An exact transcription is needed of the lines below from the one with "Y20L, K72L and" through the one with "## The N-terminal", with no other lines and no pictures.

⁂

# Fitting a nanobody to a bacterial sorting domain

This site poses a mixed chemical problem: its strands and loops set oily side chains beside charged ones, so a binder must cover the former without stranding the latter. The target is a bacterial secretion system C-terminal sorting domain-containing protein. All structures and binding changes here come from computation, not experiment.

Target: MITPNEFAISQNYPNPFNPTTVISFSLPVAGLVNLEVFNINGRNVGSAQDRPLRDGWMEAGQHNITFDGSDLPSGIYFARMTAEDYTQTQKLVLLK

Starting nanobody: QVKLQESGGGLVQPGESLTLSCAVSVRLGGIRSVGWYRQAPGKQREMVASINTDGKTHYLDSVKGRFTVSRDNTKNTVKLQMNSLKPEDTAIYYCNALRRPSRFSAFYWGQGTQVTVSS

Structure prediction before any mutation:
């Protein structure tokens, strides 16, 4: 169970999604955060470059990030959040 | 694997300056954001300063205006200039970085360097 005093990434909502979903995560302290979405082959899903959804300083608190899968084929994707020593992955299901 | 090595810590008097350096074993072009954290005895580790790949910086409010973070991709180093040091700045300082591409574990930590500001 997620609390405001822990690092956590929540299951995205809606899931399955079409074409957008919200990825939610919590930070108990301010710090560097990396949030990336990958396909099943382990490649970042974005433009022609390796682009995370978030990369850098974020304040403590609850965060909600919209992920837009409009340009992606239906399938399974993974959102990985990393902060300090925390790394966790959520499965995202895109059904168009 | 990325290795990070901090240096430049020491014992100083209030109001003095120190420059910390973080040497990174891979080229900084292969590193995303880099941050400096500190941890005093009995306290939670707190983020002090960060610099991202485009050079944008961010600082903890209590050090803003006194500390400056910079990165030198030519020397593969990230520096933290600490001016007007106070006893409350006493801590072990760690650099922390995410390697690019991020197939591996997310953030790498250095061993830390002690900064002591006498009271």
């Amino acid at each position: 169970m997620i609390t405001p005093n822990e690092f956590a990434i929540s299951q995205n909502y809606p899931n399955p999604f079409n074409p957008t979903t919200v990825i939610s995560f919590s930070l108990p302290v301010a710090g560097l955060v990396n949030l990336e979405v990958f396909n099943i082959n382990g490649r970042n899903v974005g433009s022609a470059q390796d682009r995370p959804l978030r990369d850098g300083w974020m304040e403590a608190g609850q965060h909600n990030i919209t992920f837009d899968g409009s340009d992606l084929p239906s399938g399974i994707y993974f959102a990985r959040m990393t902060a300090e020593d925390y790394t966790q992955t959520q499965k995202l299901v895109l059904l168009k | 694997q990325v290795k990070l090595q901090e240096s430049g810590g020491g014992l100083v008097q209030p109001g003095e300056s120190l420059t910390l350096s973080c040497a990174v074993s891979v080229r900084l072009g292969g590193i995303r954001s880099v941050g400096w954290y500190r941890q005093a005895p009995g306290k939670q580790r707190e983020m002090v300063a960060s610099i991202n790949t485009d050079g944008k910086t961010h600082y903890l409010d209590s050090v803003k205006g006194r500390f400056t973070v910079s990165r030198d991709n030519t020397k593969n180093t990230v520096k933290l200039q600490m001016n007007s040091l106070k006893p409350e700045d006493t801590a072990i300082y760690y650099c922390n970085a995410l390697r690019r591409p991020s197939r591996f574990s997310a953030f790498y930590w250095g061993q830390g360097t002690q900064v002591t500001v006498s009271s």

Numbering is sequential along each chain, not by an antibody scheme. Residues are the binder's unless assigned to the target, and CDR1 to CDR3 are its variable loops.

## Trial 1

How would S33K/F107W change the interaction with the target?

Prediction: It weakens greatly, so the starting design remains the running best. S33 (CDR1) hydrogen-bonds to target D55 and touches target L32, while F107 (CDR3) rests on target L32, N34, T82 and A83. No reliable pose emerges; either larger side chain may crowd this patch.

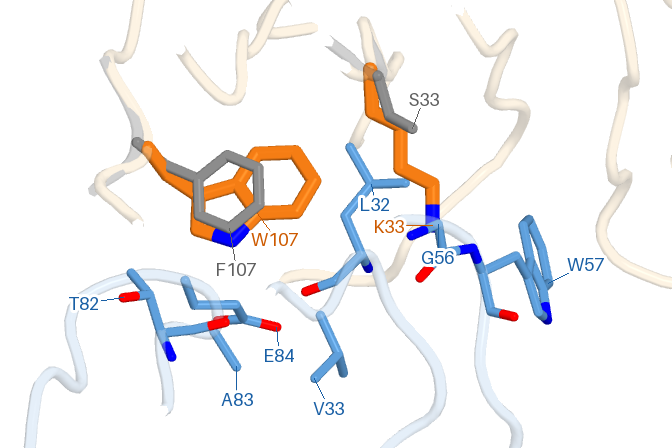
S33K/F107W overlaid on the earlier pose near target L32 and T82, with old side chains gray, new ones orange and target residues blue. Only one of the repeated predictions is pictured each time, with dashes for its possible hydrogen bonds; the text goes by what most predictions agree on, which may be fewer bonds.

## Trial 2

⁂

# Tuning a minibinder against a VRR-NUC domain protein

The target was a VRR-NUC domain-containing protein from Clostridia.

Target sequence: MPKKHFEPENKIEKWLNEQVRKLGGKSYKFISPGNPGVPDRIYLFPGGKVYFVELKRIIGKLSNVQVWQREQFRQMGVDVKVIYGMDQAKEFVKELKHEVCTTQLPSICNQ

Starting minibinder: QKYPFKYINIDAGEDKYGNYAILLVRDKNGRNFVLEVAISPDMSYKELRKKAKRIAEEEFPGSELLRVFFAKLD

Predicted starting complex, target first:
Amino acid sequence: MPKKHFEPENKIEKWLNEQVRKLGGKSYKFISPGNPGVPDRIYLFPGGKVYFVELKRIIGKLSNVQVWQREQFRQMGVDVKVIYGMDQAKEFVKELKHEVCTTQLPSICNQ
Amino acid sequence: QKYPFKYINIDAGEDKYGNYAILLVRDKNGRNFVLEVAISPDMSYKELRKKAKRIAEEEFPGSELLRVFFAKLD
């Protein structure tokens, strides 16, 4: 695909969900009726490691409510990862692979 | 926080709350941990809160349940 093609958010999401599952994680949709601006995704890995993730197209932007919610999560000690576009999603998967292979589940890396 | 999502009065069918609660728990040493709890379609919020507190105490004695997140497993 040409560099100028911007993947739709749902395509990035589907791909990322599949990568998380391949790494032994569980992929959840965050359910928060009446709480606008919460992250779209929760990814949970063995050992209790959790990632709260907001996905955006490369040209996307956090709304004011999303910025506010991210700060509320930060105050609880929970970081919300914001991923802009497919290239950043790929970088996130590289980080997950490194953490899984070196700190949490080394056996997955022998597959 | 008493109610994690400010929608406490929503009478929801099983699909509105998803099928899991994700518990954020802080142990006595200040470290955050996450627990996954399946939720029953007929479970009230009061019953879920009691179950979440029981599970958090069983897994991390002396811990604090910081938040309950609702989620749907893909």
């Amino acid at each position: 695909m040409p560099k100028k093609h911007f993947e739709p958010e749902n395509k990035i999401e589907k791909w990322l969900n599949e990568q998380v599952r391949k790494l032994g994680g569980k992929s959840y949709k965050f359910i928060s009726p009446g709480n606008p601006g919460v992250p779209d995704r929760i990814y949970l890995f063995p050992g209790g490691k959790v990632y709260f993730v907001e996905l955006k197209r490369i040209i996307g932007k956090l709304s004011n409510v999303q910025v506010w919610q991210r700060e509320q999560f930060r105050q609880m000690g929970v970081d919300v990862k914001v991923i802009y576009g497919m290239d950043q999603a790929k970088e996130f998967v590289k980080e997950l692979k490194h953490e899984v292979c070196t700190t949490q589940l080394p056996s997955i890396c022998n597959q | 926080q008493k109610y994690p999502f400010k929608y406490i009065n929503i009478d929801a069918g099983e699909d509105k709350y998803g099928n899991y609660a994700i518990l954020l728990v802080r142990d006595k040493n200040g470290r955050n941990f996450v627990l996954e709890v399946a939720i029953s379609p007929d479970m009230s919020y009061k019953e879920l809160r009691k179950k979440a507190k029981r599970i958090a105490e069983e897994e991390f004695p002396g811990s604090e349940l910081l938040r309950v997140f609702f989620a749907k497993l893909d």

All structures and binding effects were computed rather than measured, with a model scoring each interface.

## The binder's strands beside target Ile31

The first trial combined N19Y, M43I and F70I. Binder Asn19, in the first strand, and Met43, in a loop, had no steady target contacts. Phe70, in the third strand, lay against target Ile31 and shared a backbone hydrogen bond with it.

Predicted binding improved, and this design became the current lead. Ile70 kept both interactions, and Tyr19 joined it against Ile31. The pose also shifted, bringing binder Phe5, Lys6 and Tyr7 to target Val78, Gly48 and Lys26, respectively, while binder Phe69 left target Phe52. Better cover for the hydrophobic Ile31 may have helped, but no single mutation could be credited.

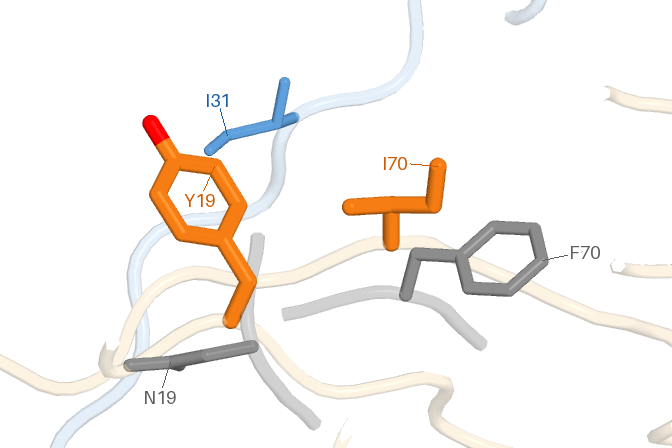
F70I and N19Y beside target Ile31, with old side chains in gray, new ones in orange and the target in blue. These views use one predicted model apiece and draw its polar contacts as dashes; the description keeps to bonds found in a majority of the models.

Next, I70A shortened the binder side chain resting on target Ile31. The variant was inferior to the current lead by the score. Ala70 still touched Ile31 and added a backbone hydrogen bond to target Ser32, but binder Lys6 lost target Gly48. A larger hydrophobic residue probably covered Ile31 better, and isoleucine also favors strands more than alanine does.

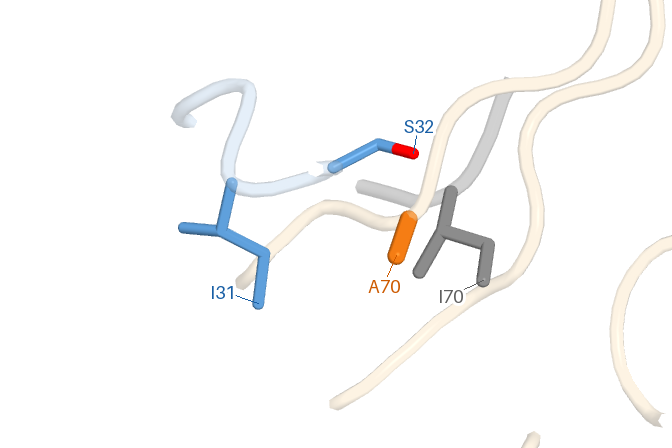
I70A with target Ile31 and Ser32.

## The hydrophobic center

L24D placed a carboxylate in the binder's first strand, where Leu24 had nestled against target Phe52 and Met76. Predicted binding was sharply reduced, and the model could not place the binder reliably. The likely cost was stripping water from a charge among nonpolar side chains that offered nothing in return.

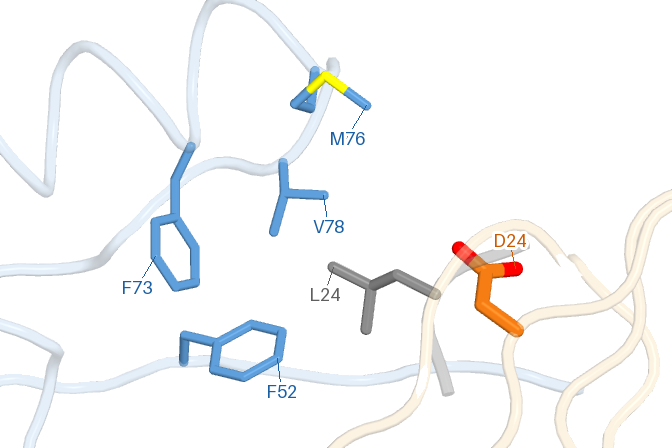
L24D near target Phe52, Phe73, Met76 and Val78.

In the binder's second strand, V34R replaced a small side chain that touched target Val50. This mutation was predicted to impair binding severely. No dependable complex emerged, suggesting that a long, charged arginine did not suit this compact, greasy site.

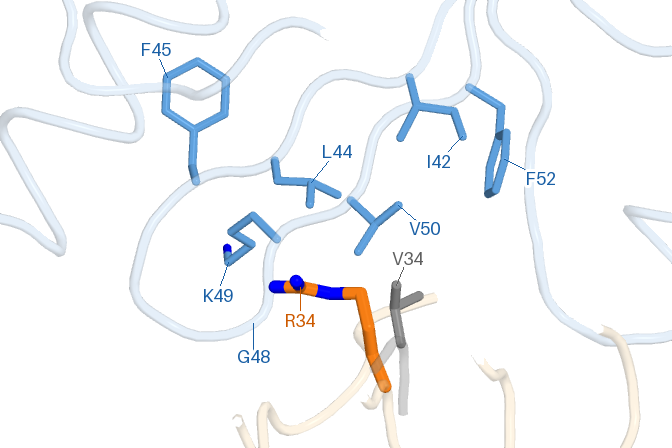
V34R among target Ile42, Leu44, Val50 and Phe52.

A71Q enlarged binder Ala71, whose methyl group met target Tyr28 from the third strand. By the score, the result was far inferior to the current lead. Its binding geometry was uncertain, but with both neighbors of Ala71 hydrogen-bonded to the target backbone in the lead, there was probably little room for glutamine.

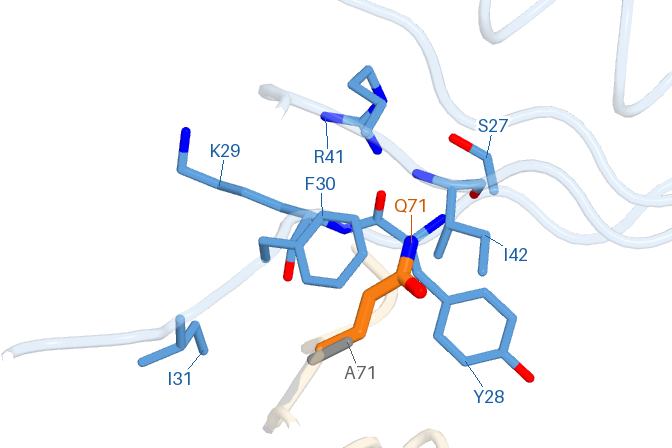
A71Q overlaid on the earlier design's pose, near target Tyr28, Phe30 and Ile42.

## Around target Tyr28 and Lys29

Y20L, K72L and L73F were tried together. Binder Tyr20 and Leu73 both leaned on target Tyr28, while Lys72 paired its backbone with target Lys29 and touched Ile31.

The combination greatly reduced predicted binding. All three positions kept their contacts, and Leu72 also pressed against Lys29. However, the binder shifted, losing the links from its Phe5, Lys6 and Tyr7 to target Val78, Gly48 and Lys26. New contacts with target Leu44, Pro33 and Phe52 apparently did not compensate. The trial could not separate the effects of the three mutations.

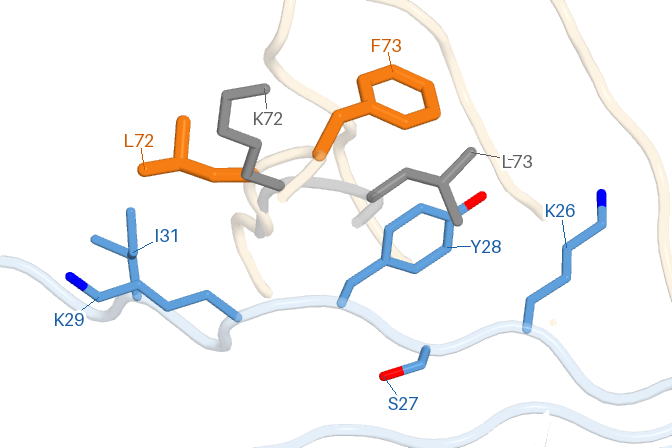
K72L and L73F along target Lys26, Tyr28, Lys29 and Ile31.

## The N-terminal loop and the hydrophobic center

⁂

[ANSWER TO THE EXERCISE]:
Y20L, K72L and L73F were tried together. Binder Tyr20 and Leu73 both leaned on target Tyr28, while Lys72 paired its backbone with target Lys29 and touched Ile31.

The combination greatly reduced predicted binding. All three positions kept their contacts, and Leu72 also pressed against Lys29. However, the binder shifted, losing the links from its Phe5, Lys6 and Tyr7 to target Val78, Gly48 and Lys26. New contacts with target Leu44, Pro33 and Phe52 apparently did not compensate. The trial could not separate the effects of the three mutations.

K72L and L73F along target Lys26, Tyr28, Lys29 and Ile31.

## The N-terminal loop and the hydrophobic center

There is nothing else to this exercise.